━━━ DATASET CONTENT
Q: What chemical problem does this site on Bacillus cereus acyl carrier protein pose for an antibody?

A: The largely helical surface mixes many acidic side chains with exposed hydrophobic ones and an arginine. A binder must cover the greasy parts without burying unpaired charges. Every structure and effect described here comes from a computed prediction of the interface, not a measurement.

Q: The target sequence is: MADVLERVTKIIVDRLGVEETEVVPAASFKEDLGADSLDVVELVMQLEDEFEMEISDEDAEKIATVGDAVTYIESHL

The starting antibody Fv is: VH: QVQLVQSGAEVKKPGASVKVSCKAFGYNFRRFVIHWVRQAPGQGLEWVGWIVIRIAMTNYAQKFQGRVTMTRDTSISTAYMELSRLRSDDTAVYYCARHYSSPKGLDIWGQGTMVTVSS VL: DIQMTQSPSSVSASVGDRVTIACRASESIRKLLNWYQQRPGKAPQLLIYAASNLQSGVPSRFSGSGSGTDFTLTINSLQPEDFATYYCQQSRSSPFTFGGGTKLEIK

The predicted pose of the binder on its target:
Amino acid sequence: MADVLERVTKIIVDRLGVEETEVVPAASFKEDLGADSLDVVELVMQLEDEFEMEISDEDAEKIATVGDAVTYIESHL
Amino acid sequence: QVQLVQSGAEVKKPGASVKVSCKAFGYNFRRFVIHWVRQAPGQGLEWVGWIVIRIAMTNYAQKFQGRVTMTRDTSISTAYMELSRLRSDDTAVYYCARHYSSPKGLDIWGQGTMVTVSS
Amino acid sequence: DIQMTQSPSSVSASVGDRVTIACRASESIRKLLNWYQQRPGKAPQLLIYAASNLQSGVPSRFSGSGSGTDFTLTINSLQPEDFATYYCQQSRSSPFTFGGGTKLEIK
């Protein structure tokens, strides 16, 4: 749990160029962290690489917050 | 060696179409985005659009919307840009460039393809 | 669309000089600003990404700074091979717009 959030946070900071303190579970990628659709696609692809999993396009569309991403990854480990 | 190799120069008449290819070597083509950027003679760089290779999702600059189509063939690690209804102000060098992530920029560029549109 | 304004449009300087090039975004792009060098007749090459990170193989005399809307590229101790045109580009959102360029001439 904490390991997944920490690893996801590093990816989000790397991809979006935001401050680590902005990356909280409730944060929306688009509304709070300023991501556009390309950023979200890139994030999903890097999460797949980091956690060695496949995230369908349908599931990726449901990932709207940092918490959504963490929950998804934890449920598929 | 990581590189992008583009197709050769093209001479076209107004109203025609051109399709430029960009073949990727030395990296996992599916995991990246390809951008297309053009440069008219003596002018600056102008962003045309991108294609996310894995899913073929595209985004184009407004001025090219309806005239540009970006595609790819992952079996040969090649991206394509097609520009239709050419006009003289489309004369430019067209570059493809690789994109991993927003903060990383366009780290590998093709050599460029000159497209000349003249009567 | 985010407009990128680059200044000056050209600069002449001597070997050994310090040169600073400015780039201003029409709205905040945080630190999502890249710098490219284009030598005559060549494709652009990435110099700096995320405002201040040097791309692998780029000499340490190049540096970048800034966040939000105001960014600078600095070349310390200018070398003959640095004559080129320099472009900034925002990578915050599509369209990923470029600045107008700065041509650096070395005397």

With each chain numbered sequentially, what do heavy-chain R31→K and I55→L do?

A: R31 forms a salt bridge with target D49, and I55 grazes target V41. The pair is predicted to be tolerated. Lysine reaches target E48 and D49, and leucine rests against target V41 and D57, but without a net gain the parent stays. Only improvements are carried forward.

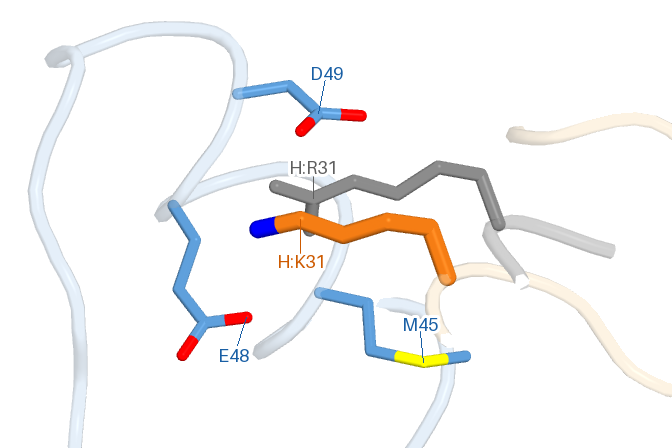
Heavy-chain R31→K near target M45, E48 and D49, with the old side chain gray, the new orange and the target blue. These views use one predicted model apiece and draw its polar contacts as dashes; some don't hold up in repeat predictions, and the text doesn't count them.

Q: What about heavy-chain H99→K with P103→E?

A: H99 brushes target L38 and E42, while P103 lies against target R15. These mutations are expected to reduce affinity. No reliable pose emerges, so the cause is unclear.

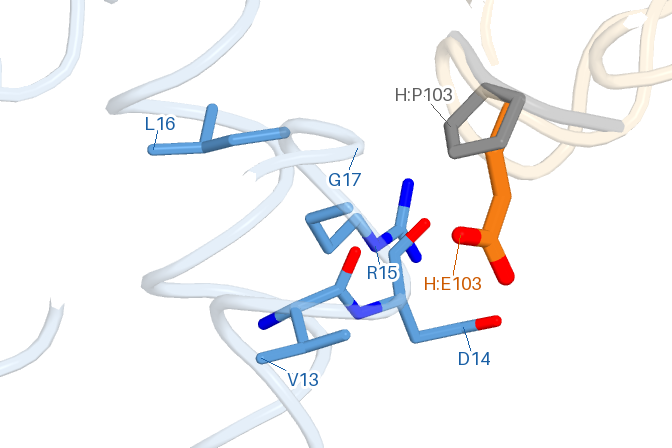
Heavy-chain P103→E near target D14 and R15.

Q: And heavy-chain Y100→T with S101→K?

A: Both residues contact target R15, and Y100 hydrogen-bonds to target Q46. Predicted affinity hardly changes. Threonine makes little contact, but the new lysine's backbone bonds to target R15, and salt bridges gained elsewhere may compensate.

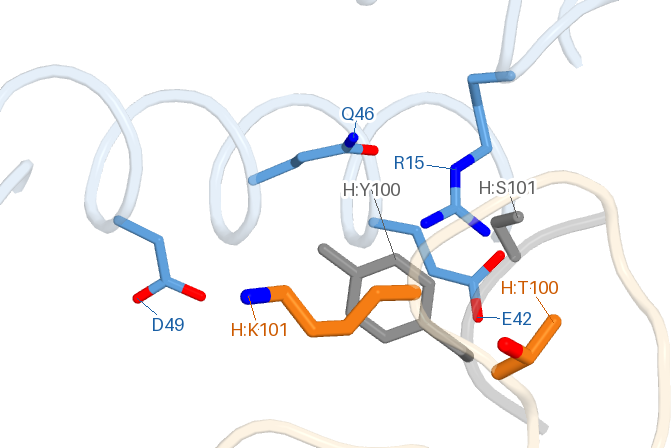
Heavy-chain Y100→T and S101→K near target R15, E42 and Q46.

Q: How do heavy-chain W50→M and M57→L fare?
━━━━━━
WHAT THE EXERCISE ASKS: Leave out the pictures, and extract exactly the lines from the one with "A: H99 brushes" through the end of the records, both ends included.

ANSWER TO THE EXERCISE:
A: H99 brushes target L38 and E42, while P103 lies against target R15. These mutations are expected to reduce affinity. No reliable pose emerges, so the cause is unclear.

Heavy-chain P103→E near target D14 and R15.

Q: And heavy-chain Y100→T with S101→K?

A: Both residues contact target R15, and Y100 hydrogen-bonds to target Q46. Predicted affinity hardly changes. Threonine makes little contact, but the new lysine's backbone bonds to target R15, and salt bridges gained elsewhere may compensate.

Heavy-chain Y100→T and S101→K near target R15, E42 and Q46.

Q: How do heavy-chain W50→M and M57→L fare?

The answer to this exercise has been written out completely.